▶ TASK STATEMENT
Nothing but the lines from the one containing "E47Q beside target Lys42, Phe43 and Ser44." through the last line of the material should appear in the answer, transcribed exactly, pictures excluded.

INFORMATION SUPPLIED START

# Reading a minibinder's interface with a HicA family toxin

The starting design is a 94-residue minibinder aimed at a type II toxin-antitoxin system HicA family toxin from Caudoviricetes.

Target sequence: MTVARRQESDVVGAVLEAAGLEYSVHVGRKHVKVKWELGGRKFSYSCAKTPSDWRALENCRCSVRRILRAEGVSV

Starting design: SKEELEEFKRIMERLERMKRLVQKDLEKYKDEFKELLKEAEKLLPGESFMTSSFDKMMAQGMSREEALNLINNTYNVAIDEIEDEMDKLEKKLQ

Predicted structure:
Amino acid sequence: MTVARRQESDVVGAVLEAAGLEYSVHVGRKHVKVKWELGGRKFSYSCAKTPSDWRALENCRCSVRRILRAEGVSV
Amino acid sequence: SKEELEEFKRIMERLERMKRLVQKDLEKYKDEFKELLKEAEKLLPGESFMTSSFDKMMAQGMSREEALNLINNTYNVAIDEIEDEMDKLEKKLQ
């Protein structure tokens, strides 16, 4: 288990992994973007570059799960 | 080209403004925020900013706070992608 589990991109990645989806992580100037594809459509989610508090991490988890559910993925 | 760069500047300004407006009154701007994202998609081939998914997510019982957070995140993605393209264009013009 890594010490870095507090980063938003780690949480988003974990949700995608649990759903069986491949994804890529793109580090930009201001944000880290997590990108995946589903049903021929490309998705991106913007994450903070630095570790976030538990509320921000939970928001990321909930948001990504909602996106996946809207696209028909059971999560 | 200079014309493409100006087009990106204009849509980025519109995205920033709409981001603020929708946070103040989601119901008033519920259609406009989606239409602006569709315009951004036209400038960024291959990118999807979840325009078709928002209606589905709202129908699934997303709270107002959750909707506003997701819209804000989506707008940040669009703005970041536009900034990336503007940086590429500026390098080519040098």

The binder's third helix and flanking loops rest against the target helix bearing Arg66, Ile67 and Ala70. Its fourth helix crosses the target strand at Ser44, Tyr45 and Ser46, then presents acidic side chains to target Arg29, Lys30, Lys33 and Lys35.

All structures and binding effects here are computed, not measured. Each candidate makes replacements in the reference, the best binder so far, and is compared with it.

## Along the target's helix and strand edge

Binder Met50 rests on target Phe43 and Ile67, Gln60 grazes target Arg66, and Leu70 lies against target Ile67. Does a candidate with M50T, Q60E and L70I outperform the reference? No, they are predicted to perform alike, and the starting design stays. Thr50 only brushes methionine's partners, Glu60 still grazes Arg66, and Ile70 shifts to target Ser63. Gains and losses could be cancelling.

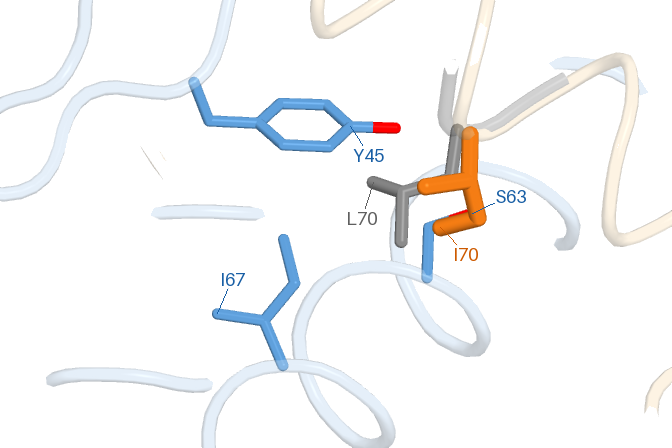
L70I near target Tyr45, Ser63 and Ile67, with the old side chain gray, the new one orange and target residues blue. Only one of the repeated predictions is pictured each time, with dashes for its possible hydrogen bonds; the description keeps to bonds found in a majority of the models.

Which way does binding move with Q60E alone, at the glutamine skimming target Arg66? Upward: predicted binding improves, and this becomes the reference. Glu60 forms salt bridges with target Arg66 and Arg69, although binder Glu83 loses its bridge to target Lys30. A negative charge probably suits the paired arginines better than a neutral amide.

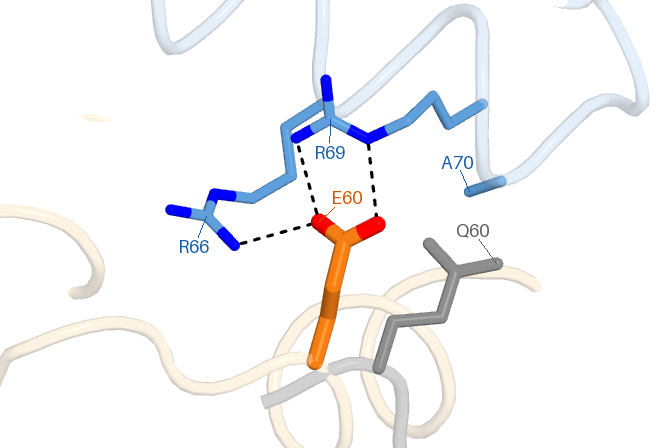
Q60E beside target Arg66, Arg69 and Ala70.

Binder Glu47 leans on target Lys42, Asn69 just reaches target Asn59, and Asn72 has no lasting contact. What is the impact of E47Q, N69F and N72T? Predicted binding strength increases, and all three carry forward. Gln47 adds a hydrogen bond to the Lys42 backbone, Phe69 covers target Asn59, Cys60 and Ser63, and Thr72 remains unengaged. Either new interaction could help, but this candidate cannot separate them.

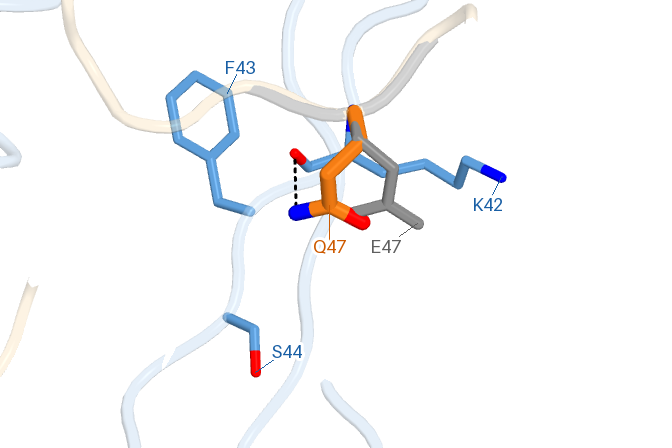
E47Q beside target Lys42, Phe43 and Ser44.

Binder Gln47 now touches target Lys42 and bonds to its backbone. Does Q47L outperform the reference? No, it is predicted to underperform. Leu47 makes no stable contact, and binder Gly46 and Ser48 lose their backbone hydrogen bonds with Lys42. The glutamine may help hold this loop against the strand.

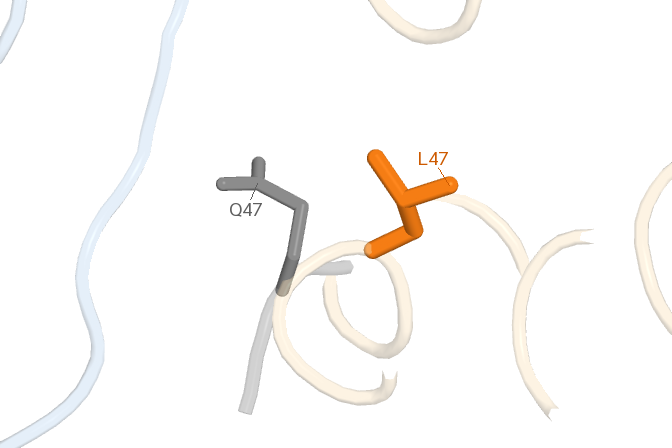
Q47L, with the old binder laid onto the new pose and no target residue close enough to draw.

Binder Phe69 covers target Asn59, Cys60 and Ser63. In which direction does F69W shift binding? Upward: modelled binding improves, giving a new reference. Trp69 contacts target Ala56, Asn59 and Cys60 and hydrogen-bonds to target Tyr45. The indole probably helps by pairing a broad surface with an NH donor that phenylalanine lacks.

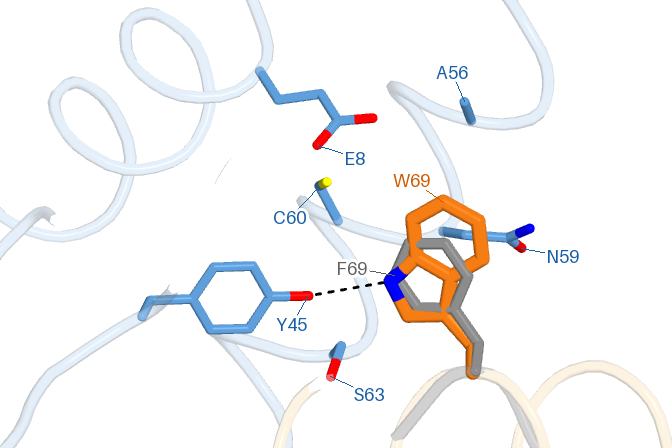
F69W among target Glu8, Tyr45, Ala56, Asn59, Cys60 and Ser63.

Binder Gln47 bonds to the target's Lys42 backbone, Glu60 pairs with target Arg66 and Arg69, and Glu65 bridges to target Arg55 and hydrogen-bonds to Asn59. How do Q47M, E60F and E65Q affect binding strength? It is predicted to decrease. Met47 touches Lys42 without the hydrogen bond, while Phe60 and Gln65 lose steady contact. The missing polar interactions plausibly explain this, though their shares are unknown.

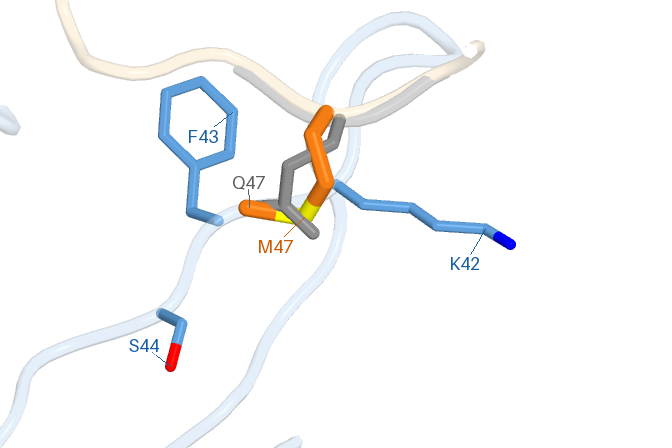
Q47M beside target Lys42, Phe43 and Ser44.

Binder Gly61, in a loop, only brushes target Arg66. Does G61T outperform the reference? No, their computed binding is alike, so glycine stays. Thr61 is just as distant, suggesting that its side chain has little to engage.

INFORMATION SUPPLIED END

▶ RESULT BELOW
E47Q beside target Lys42, Phe43 and Ser44.

Binder Gln47 now touches target Lys42 and bonds to its backbone. Does Q47L outperform the reference? No, it is predicted to underperform. Leu47 makes no stable contact, and binder Gly46 and Ser48 lose their backbone hydrogen bonds with Lys42. The glutamine may help hold this loop against the strand.

Q47L, with the old binder laid onto the new pose and no target residue close enough to draw.

Binder Phe69 covers target Asn59, Cys60 and Ser63. In which direction does F69W shift binding? Upward: modelled binding improves, giving a new reference. Trp69 contacts target Ala56, Asn59 and Cys60 and hydrogen-bonds to target Tyr45. The indole probably helps by pairing a broad surface with an NH donor that phenylalanine lacks.

F69W among target Glu8, Tyr45, Ala56, Asn59, Cys60 and Ser63.

Binder Gln47 bonds to the target's Lys42 backbone, Glu60 pairs with target Arg66 and Arg69, and Glu65 bridges to target Arg55 and hydrogen-bonds to Asn59. How do Q47M, E60F and E65Q affect binding strength? It is predicted to decrease. Met47 touches Lys42 without the hydrogen bond, while Phe60 and Gln65 lose steady contact. The missing polar interactions plausibly explain this, though their shares are unknown.

Q47M beside target Lys42, Phe43 and Ser44.

Binder Gly61, in a loop, only brushes target Arg66. Does G61T outperform the reference? No, their computed binding is alike, so glycine stays. Thr61 is just as distant, suggesting that its side chain has little to engage.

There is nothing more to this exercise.